Dahan : Comment est né chez vous le désir de faire des films ?

Assayas : Je n’ai pas à proprement parler de formation cinématographique. Mon père était cinéaste (il est italien, ma mère hongroise). J’ai eu très tôt envie de faire des films. Grâce à mon père j’ai commencé à quinze ans à effectuer des stages sur des tournages, à assister au montage…donc j’ai été familiarisé très tôt aux aspects pratiques du cinéma. J’ai toujours eu une certaine méfiance pour l’Enseignement universitaire. Je pense que le cinéma est d’abord un Art, et ce n’est pas à l’Université ou dans les instituts que l’on peut apprendre à devenir cinéaste. J’ai toujours eu le sentiment que le cinéma se nourrit de la vie, de l’expérience personnelle. J’ai fait parallèlement des études littéraires. J’ai longtemps peint, fait beaucoup de dessins. Progressivement je me suis rapproché du cinéma à ma façon. J’ai commencé à bricoler des courts-métrages avec des copains, à écrire des scénarios.

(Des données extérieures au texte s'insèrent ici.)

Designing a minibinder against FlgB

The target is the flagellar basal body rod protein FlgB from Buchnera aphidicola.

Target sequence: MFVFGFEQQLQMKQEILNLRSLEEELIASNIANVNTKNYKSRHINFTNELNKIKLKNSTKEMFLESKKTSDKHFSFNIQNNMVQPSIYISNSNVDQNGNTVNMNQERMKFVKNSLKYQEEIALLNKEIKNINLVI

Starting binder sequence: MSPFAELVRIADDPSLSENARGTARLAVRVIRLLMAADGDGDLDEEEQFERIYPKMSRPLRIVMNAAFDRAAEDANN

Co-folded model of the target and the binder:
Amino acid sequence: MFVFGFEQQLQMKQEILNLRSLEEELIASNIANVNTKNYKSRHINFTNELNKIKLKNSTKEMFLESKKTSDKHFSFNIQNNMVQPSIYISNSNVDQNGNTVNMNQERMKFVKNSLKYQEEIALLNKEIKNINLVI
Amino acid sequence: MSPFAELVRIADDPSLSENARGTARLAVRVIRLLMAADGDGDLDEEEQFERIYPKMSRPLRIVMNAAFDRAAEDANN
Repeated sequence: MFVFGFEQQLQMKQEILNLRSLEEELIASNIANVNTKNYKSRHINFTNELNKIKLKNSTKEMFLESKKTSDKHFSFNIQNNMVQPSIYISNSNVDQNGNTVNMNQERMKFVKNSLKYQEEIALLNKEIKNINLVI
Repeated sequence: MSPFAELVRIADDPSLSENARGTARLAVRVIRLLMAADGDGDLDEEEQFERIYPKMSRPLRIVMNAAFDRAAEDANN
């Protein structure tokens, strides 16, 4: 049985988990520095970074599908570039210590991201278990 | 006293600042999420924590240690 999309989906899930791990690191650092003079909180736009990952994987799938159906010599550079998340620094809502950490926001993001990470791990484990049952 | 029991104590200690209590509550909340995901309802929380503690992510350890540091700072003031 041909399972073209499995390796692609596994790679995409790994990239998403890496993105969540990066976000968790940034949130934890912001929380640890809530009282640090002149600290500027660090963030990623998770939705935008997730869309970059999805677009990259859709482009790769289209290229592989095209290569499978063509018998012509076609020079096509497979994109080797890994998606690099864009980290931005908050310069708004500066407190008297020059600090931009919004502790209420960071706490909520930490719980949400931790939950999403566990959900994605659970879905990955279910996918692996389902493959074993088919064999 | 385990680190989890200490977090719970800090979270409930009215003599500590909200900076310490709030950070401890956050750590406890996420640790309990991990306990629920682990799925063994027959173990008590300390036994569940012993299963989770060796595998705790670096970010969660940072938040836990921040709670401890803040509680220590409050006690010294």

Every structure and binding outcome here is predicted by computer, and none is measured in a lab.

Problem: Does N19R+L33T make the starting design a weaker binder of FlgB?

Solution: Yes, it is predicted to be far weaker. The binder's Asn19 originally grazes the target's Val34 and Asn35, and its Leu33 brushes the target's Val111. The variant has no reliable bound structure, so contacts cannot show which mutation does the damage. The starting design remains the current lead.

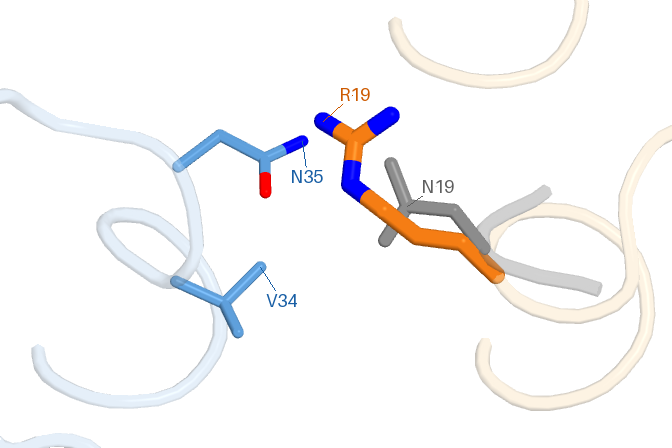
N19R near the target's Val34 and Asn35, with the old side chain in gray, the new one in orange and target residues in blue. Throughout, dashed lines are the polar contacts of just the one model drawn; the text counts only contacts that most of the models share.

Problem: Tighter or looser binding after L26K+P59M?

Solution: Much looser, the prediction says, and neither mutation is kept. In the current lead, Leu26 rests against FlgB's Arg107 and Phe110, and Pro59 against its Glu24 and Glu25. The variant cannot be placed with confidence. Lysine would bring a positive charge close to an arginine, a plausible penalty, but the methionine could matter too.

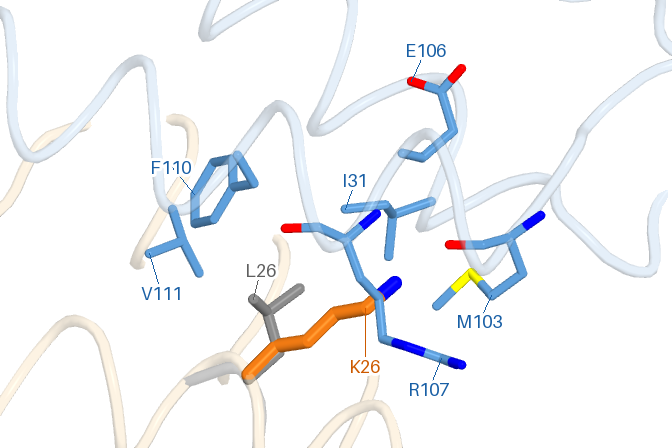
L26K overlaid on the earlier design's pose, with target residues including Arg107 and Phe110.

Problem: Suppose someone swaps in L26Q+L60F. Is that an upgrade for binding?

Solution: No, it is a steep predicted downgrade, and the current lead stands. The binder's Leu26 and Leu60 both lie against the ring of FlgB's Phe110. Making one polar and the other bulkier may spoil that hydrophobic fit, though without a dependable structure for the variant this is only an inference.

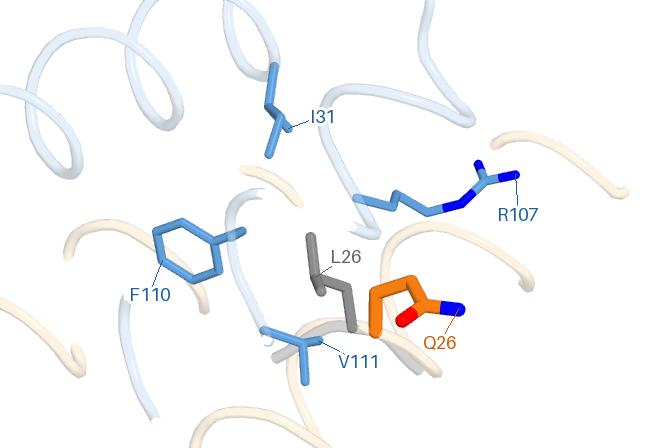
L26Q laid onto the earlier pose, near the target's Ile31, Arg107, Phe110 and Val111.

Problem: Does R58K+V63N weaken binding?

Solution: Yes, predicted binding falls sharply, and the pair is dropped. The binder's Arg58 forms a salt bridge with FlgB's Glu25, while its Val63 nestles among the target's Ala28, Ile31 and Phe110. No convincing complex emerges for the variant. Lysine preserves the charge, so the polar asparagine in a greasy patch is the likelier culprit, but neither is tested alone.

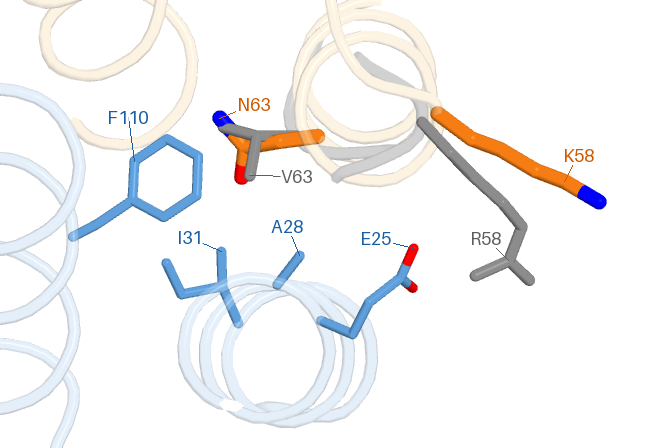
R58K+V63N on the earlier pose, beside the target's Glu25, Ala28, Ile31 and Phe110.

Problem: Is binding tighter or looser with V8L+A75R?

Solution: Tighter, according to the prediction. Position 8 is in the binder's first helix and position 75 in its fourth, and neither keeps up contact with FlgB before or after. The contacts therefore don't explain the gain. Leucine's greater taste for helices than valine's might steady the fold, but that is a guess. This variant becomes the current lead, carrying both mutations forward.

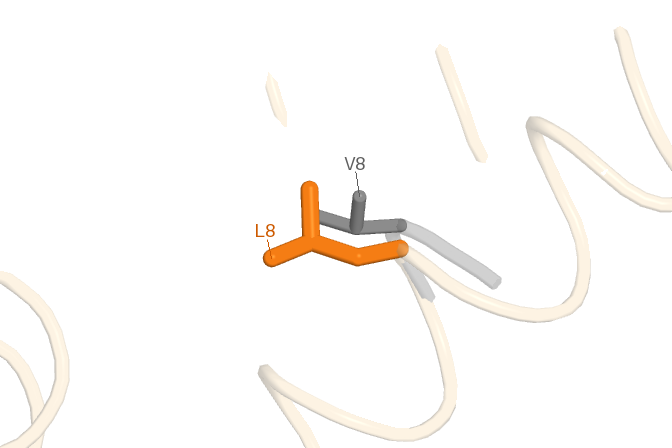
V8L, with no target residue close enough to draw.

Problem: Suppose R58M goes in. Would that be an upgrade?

Puis j’ai commencé à écrire pour les Cahiers à partir de 1979 ce qui était pour mon père une hérésie car il avait fait partie de la catégorie de cinéastes appelée Nouvelle qualité française, lesquels ont été descendus par les critiques des cahiers dans les années soixante…J’ai écrit et travaillé sur beaucoup de scénarios parce que j’aime l’Ecriture. Quand j’ai écrit Rendez-vous, je n’étais pas du tout connu et Téchiné était dans dans une mauvaise passe. On avait signé avec le producteur un Contrat qui était une escroquerie totale. Le scénario a été écrit très vite. Je crois que les meilleures choses se font très vite. Le film fut une réussite commerciale. Nous étions malades Téchiné et moi parce que nous n’avions pas de pourcentages sur les bénéfices. Ensuite nous avons fait Le lieu du crime. Le film est en partie autobiographique (Téchiné). J’ai aidé Téchiné à écrire certaines scènes en collaboration avec Pascal Bonitzer. Ma participation à l’écriture fut d’ordre technique.

Dahan : Quels sont les réalisateurs qui vous ont influencé ?

Assayas : Cela dépend des périodes. Il y a sûrement Bresson. Pour moi c’est l’un des plus grands cinéastes…Je peux encore citer Renoir, Truffaut.bresson1

Dahan : et Godard ?

Assayas : J’ai une immense admiration pour J.L. Godard mais ce n’est pas un cinéaste dont je me sens proche. Sa manière de concevoir le cinéma n’est pas la mienne parce qu’elle est trop référentielle. J’aime précisément chez Bresson, Renoir, Truffaut, l’absence de pesanteur culturelle, de références esthétiques, littéraires. J’admire chez ces auteurs l’approche simple, pure humaine des personnages. C’est l’inverse chez Godard.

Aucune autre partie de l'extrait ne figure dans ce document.